[[ Provided data, beginning ]]

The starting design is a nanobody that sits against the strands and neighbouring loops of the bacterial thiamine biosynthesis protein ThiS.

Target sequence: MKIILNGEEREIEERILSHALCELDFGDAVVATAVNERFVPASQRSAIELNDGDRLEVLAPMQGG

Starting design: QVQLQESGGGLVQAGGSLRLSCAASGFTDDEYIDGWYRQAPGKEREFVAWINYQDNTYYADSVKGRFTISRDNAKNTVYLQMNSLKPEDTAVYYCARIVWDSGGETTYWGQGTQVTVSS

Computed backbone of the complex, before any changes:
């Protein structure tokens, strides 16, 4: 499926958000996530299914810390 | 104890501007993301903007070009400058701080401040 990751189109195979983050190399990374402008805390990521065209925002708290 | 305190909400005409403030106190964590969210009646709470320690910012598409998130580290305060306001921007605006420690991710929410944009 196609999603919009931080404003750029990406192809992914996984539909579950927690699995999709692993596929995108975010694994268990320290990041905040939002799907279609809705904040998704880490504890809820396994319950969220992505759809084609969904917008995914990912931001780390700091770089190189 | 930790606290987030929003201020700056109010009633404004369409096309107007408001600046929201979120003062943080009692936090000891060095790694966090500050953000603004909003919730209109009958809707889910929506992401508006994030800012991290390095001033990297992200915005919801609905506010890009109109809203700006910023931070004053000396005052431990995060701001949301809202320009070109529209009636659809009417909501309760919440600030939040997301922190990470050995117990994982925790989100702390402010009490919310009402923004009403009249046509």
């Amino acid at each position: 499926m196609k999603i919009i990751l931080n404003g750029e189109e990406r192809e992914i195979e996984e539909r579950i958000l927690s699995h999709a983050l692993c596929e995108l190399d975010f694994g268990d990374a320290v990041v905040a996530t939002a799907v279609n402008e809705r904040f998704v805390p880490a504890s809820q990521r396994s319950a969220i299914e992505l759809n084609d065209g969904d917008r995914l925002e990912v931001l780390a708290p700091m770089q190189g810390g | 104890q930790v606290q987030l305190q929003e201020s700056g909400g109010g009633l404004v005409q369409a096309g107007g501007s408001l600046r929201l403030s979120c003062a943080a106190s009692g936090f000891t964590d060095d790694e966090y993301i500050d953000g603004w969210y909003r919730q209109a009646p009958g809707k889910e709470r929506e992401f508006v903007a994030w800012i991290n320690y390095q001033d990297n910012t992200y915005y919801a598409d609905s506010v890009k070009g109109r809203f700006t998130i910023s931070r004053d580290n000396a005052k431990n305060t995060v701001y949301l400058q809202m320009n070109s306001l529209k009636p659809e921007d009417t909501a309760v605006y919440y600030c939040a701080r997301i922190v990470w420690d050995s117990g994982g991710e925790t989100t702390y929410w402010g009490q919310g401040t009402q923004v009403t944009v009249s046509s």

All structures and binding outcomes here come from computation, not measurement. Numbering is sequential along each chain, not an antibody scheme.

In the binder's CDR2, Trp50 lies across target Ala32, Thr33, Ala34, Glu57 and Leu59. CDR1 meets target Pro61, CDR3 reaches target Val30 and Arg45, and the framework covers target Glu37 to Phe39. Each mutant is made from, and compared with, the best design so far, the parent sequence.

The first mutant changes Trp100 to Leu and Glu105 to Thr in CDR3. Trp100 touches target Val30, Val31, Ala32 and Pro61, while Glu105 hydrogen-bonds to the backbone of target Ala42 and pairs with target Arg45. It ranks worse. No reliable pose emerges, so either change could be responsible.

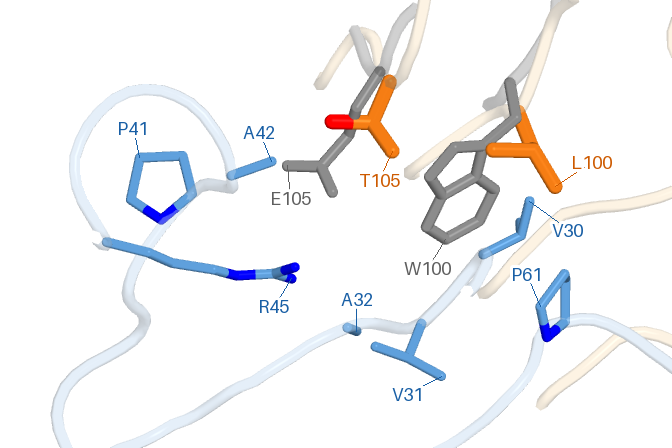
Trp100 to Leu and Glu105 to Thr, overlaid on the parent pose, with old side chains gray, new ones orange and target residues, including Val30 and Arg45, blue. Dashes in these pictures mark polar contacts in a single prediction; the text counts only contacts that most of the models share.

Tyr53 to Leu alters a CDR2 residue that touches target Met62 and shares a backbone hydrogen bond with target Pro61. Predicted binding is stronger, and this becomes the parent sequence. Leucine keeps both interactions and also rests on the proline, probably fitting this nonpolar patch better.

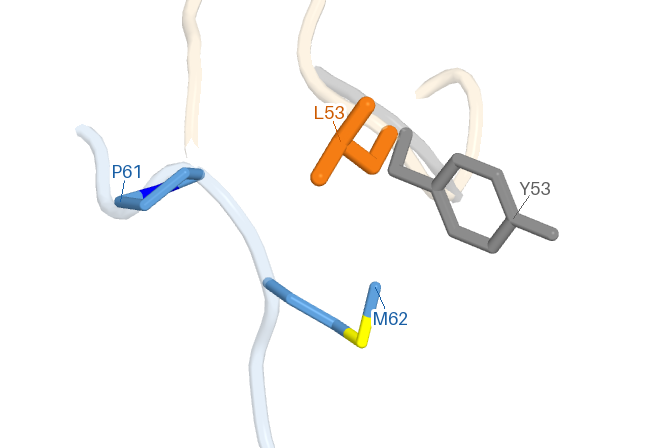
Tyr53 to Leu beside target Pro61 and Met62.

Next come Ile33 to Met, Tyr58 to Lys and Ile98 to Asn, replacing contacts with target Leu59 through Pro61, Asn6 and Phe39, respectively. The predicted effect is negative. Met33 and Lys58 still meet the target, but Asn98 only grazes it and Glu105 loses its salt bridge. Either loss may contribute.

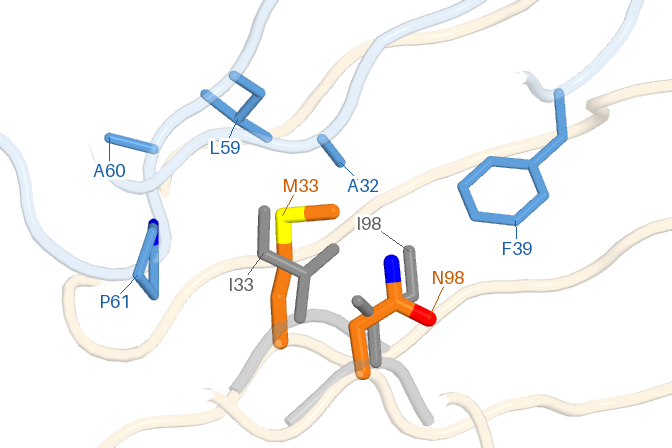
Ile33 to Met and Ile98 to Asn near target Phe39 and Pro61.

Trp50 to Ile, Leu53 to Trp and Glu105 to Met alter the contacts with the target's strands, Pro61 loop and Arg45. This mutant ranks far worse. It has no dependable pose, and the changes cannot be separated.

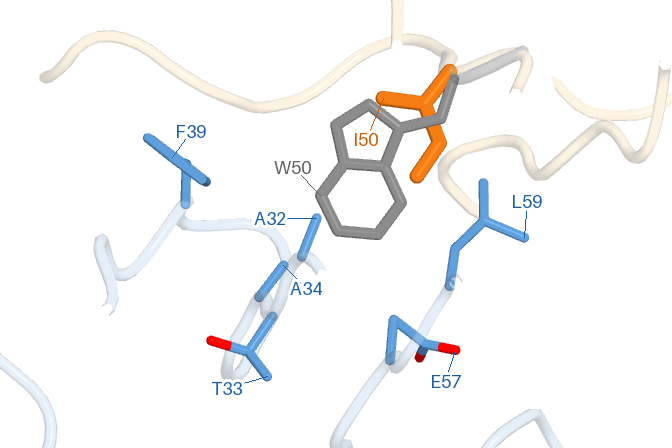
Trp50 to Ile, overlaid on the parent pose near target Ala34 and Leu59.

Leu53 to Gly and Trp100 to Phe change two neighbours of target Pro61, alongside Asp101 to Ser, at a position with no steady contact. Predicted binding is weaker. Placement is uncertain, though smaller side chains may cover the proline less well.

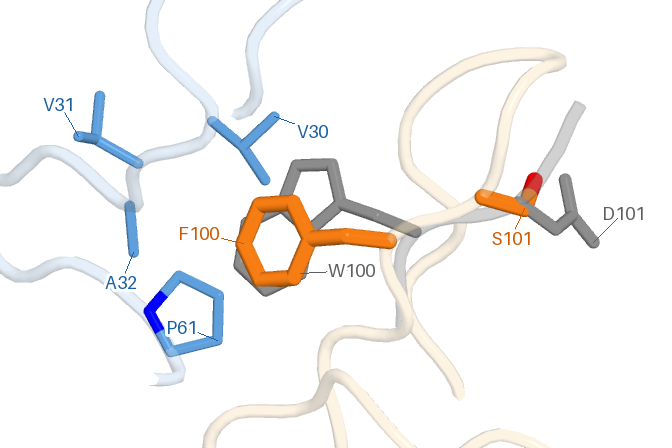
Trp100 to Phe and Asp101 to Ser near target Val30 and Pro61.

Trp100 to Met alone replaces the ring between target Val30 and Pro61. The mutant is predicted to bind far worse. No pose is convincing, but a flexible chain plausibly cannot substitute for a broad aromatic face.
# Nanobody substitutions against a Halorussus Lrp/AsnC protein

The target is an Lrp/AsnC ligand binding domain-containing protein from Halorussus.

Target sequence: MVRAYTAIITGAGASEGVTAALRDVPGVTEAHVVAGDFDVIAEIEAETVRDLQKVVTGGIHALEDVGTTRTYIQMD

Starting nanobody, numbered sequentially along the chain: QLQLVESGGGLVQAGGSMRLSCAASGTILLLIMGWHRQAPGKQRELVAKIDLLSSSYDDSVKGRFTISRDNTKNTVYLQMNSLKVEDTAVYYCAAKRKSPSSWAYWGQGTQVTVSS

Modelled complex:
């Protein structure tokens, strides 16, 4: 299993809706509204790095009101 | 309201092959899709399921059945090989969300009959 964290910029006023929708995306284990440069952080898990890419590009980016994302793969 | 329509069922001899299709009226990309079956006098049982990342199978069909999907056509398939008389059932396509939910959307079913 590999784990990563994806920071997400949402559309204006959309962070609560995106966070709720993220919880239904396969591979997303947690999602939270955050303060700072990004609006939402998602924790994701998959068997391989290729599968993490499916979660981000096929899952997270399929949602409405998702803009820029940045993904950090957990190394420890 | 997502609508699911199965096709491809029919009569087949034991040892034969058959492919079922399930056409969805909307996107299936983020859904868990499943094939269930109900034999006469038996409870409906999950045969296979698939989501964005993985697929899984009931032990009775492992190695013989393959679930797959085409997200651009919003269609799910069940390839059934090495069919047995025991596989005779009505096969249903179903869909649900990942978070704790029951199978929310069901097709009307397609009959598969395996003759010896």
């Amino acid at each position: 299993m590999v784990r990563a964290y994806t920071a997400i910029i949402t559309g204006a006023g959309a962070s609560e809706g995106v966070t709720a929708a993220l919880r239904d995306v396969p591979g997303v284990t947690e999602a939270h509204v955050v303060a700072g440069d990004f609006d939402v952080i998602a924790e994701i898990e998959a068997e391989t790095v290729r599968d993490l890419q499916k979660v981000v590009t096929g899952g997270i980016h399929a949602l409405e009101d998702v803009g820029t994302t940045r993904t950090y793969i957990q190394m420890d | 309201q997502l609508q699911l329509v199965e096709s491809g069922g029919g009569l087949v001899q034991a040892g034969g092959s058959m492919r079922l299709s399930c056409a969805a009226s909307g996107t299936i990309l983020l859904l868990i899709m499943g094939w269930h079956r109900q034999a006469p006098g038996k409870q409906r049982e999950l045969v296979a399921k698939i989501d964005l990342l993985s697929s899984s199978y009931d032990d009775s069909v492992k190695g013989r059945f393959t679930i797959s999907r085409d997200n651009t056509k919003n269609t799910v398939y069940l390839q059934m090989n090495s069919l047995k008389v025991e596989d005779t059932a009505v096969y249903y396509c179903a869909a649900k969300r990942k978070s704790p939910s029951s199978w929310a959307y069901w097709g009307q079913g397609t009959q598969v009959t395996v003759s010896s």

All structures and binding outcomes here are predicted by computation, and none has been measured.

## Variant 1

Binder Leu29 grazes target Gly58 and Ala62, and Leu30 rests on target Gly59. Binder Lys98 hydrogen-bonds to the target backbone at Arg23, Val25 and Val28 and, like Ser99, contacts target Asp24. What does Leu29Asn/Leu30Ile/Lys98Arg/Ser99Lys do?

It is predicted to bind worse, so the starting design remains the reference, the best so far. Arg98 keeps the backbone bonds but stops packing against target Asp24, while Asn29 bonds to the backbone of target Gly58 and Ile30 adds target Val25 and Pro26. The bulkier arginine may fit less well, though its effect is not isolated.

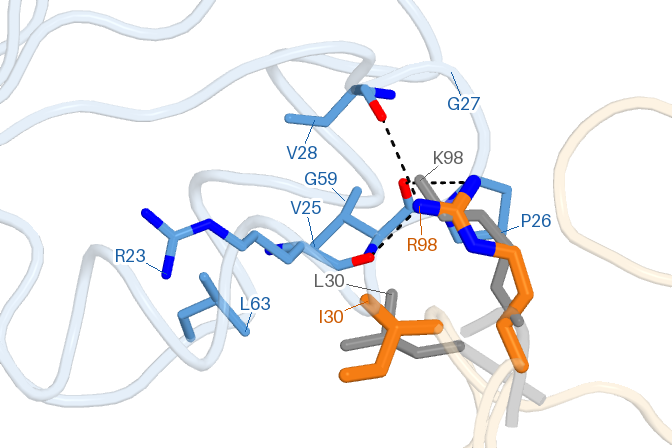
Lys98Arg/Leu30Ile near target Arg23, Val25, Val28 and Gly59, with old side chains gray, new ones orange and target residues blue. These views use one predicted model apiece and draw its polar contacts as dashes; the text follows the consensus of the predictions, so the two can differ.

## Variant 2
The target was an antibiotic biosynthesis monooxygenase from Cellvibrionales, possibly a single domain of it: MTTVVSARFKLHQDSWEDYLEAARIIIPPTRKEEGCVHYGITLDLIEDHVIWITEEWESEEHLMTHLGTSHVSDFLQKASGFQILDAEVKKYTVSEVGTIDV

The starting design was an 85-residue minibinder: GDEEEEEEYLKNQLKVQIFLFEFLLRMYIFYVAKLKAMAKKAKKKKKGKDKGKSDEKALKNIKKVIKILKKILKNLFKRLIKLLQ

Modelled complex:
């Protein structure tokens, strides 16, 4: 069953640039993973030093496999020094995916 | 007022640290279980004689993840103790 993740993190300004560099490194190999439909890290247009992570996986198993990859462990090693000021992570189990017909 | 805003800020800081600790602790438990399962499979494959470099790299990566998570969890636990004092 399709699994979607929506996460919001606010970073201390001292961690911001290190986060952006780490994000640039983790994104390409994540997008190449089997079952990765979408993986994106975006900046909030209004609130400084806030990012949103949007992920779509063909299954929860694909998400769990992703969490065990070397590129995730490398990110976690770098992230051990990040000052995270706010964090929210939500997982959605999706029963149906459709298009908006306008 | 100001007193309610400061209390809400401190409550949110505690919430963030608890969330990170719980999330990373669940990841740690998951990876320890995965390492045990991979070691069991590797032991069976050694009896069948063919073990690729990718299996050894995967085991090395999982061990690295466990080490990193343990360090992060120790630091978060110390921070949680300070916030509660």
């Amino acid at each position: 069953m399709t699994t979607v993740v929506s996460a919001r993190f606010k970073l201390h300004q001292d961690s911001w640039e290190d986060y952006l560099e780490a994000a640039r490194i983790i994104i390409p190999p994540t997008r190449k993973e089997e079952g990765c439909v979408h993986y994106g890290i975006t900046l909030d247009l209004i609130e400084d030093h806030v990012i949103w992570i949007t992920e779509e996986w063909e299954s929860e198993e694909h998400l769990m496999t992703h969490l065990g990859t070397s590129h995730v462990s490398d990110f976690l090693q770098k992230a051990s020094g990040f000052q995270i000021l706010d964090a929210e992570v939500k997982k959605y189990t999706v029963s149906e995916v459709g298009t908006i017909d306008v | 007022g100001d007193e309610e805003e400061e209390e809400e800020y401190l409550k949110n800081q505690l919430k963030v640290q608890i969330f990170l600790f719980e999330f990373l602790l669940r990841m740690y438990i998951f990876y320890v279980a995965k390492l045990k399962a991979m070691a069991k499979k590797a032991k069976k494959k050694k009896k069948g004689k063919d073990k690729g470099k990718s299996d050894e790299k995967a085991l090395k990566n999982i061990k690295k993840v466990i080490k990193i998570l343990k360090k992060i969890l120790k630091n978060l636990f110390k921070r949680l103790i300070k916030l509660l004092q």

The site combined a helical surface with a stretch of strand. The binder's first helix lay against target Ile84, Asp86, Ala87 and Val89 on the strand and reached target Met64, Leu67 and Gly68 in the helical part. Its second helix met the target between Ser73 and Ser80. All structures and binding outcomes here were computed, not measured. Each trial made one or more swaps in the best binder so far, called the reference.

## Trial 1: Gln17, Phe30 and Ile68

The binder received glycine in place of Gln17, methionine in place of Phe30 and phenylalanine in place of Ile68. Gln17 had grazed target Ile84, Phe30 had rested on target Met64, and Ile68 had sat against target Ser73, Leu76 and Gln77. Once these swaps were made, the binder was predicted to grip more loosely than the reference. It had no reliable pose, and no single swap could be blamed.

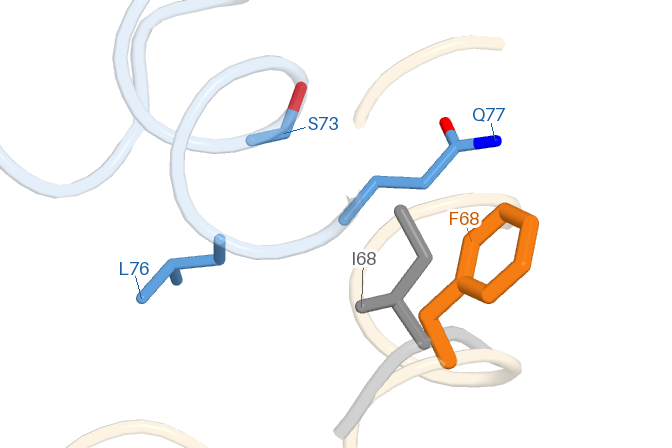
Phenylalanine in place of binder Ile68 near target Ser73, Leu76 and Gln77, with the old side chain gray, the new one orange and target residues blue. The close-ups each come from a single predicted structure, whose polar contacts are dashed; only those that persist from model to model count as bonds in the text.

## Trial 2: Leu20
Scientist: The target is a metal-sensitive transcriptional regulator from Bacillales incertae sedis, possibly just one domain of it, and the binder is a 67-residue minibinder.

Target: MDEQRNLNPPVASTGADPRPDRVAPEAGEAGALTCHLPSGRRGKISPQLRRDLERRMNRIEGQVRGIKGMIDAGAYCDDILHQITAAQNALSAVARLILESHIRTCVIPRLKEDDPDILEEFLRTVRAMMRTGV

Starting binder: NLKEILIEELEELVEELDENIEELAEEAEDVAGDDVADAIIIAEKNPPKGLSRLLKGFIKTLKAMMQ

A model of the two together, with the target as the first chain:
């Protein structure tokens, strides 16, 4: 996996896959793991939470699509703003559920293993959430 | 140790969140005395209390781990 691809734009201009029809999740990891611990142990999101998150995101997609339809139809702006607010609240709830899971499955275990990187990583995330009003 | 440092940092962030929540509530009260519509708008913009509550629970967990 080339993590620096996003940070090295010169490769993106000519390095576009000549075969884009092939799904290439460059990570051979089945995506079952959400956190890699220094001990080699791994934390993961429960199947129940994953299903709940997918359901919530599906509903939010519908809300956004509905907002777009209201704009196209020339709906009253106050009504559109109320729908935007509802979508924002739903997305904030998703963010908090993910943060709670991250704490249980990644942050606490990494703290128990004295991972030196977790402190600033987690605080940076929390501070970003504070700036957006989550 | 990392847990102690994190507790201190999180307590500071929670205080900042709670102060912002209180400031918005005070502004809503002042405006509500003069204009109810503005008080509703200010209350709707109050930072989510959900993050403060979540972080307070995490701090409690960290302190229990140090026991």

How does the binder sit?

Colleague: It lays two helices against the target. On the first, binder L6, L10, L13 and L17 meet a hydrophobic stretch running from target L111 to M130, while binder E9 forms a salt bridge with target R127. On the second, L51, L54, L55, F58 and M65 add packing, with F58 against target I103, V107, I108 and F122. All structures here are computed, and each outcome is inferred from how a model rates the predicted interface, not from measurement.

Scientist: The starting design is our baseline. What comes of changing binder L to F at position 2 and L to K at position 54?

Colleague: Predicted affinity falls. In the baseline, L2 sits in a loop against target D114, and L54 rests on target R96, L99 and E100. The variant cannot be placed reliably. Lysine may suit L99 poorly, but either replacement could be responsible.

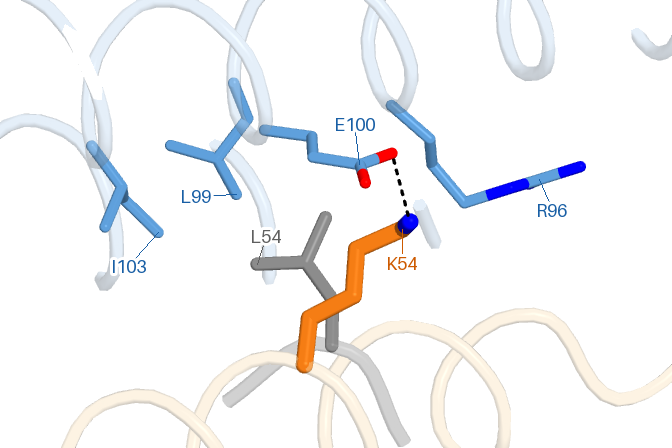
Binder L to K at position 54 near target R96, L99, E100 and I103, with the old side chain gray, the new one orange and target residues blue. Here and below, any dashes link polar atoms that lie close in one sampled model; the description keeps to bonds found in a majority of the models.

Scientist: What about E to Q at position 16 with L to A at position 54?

[[ Provided data, end ]]

#### Exercise prompt:
Extract, without any images, the part of the material above that opens with the line containing "Next come Ile33" and closes with the line containing "Trp50 to Ile, overlaid", both lines included.

#### Solution to this problem:
Next come Ile33 to Met, Tyr58 to Lys and Ile98 to Asn, replacing contacts with target Leu59 through Pro61, Asn6 and Phe39, respectively. The predicted effect is negative. Met33 and Lys58 still meet the target, but Asn98 only grazes it and Glu105 loses its salt bridge. Either loss may contribute.

Ile33 to Met and Ile98 to Asn near target Phe39 and Pro61.

Trp50 to Ile, Leu53 to Trp and Glu105 to Met alter the contacts with the target's strands, Pro61 loop and Arg45. This mutant ranks far worse. It has no dependable pose, and the changes cannot be separated.

Trp50 to Ile, overlaid on the parent pose near target Ala34 and Leu59.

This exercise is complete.